There is undoubtedly a correspondence between the unleashed freedom of the latest sonatas, their formal radicalism and their recapitulation of the music of their predecessors, and the flexibility, breadth, precision, and nuance of such a sophisticated instrument.

Barenboim says that a musician is not a performer, but a reader: a reader gifted with absolute pitch, with absolute attention, who has to read each note one by one and absorb and express all its richness, aware of what the score says. and also of what it does not say, of sounds as well as silences, as a reader of literature perceives each sentence by reading what is written in it and what is implied, what is hinted at, what is suggested, what is not said, what is it will be discovered not in the first, but in the second reading, or when the book is read again after the years, in the light of the reader's experience, that of his readings and also that of his life.
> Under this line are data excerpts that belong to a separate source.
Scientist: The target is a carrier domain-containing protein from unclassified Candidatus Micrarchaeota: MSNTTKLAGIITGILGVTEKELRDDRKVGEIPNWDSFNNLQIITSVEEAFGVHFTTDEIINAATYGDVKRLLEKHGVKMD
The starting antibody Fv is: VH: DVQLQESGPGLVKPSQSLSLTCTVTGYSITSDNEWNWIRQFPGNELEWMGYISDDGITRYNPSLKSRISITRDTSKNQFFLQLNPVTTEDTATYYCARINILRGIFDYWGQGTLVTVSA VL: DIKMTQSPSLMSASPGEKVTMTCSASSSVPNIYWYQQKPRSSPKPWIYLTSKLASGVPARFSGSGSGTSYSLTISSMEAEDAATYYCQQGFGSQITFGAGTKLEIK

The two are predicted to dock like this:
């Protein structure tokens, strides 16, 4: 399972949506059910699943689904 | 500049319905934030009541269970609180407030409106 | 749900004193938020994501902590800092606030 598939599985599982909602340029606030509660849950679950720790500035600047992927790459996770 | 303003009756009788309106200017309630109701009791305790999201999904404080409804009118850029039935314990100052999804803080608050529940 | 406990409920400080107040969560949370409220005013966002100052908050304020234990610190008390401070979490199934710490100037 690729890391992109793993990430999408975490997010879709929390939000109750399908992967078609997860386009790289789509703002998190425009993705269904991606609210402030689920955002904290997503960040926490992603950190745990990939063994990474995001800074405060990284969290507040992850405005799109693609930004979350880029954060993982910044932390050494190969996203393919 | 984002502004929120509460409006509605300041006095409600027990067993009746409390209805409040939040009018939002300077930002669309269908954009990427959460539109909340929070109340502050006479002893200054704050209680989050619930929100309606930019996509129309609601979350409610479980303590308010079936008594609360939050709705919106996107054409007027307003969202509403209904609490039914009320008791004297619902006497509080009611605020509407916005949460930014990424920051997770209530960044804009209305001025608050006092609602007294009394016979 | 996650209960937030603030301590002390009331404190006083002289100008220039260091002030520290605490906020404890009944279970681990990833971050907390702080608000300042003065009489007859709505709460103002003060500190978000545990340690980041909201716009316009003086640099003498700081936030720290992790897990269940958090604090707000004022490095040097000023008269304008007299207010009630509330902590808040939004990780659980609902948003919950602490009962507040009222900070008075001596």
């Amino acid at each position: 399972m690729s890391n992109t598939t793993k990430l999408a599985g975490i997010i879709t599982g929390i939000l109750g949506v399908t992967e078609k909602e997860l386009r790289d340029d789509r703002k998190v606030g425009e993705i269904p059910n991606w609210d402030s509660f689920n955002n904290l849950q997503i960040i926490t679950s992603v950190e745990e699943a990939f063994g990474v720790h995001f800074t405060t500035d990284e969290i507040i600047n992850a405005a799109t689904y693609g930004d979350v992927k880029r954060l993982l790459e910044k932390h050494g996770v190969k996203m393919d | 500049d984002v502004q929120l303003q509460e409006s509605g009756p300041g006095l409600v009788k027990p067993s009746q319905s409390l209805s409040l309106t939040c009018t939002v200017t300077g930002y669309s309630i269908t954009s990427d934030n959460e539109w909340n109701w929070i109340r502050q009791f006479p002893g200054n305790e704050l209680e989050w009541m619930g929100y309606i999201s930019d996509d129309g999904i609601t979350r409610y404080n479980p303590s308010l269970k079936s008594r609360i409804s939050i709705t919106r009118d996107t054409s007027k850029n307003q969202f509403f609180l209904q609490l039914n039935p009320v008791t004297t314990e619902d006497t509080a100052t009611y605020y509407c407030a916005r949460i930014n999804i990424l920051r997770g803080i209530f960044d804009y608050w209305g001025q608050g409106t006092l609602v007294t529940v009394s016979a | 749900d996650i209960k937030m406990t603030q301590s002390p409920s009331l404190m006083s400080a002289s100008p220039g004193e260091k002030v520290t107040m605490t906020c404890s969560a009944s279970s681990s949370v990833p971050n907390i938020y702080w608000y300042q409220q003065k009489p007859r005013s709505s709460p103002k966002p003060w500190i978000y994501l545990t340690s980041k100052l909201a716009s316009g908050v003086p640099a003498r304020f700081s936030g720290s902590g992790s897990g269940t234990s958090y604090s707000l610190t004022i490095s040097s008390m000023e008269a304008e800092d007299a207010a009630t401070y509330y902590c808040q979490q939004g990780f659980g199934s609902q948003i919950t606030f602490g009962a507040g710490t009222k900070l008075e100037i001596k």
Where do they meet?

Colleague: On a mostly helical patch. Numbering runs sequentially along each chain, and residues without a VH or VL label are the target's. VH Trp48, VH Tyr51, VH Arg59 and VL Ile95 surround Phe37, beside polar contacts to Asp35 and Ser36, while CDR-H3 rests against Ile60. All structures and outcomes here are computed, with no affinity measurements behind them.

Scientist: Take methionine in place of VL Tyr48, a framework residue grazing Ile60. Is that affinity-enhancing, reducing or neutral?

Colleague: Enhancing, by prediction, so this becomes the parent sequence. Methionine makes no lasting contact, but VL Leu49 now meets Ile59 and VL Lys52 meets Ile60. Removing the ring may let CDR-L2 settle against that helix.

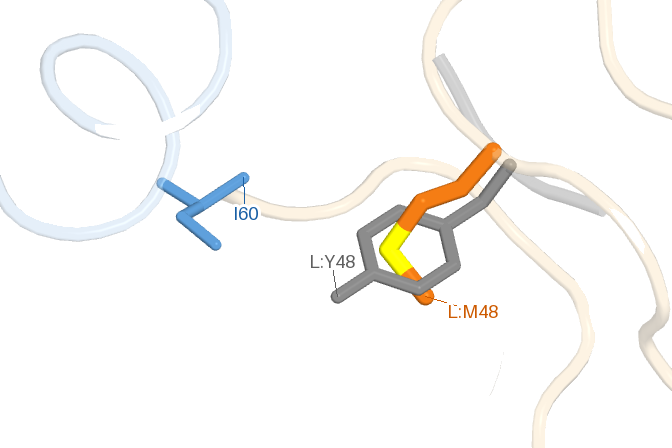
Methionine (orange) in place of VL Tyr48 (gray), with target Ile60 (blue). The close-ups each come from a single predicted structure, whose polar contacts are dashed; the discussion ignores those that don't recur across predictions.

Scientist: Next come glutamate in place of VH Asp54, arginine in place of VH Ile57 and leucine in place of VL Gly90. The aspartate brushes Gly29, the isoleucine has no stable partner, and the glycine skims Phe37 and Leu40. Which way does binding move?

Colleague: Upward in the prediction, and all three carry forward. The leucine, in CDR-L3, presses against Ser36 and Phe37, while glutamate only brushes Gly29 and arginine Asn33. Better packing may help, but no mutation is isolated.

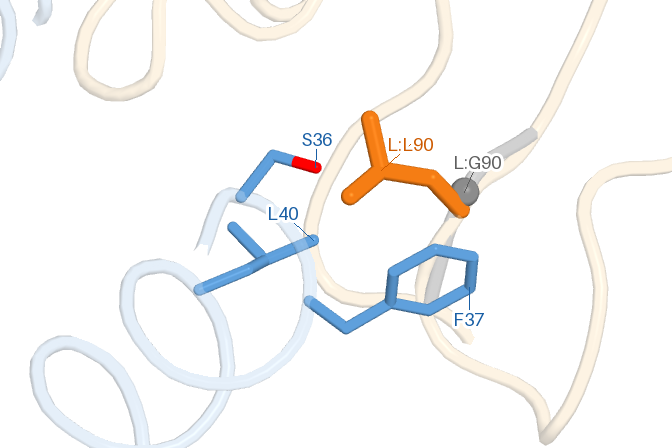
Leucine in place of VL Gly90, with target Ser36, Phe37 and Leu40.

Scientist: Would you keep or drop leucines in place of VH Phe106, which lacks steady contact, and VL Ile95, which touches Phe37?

The Beethoven who finishes the last sonata, number 32, at the age of 52 in his life does not resemble the young man who published the first almost 30 years ago, when he was a young virtuoso full of future.

The young man composes the first sonatas as a celebration of a perfect, balanced, luminous form, inherited from Haydn and Mozart, already modified by him with a personal bias that is still taking hold.

In the final sonatas, in the last of all, the form disintegrates into abrupt mutations that reveal the very process of trying and finding the composition.

The motifs follow one another like drafts that never melt into a definitive invention: one of them takes on a strange dance fury and sounds like a boogie-woogie.

The sonata, rather than ending, dissolves like a murmur, the blurred lines of a drawing, on blank paper, silence.

Barenboim should be listened to playing that sonata, reaching that end, on the piano in his house, in the strange silence of confinement.

Nor is he the same musician who recorded it in 1984, the same person.

Confinement and stillness will have allowed him a concentration that only these exceptional circumstances have made possible.

We have seen Barenboim direct the five hours of Tristan and Isolde from memory.

I would like to know what it is like to carry all that music in your consciousness, what it will be like to progress in the journey of the piano sonatas looking only at the score, or imagining, one by one, that constellation of forms and emotions and states of mind , the intimate diary of a whole life.

It will resemble the way in which people used to carry entire poems in their memory, although perhaps also to the presence that that same music was acquiring in Beethoven's imagination as he composed it, in recent years, when he had already lost it completely. the ear.

In a vicarious way, even the amateur, even if he does not have musical training, can dwell in the sonatas, stay in them for a long time, without the rush and anxiety of listening to other things, with a sedentary lifestyle that is not entirely elective, because it would have existed without the confinement.

In the inhospitable days of mid-March I found a coat in that case of Beethoven's sonatas recorded by Barenboim in 1984, and I am still in it.

The more I listen to them, the more resonances they awaken in me, and the more new things I discover in them.

I can't imagine what it will be like to touch them yourself, really live in them.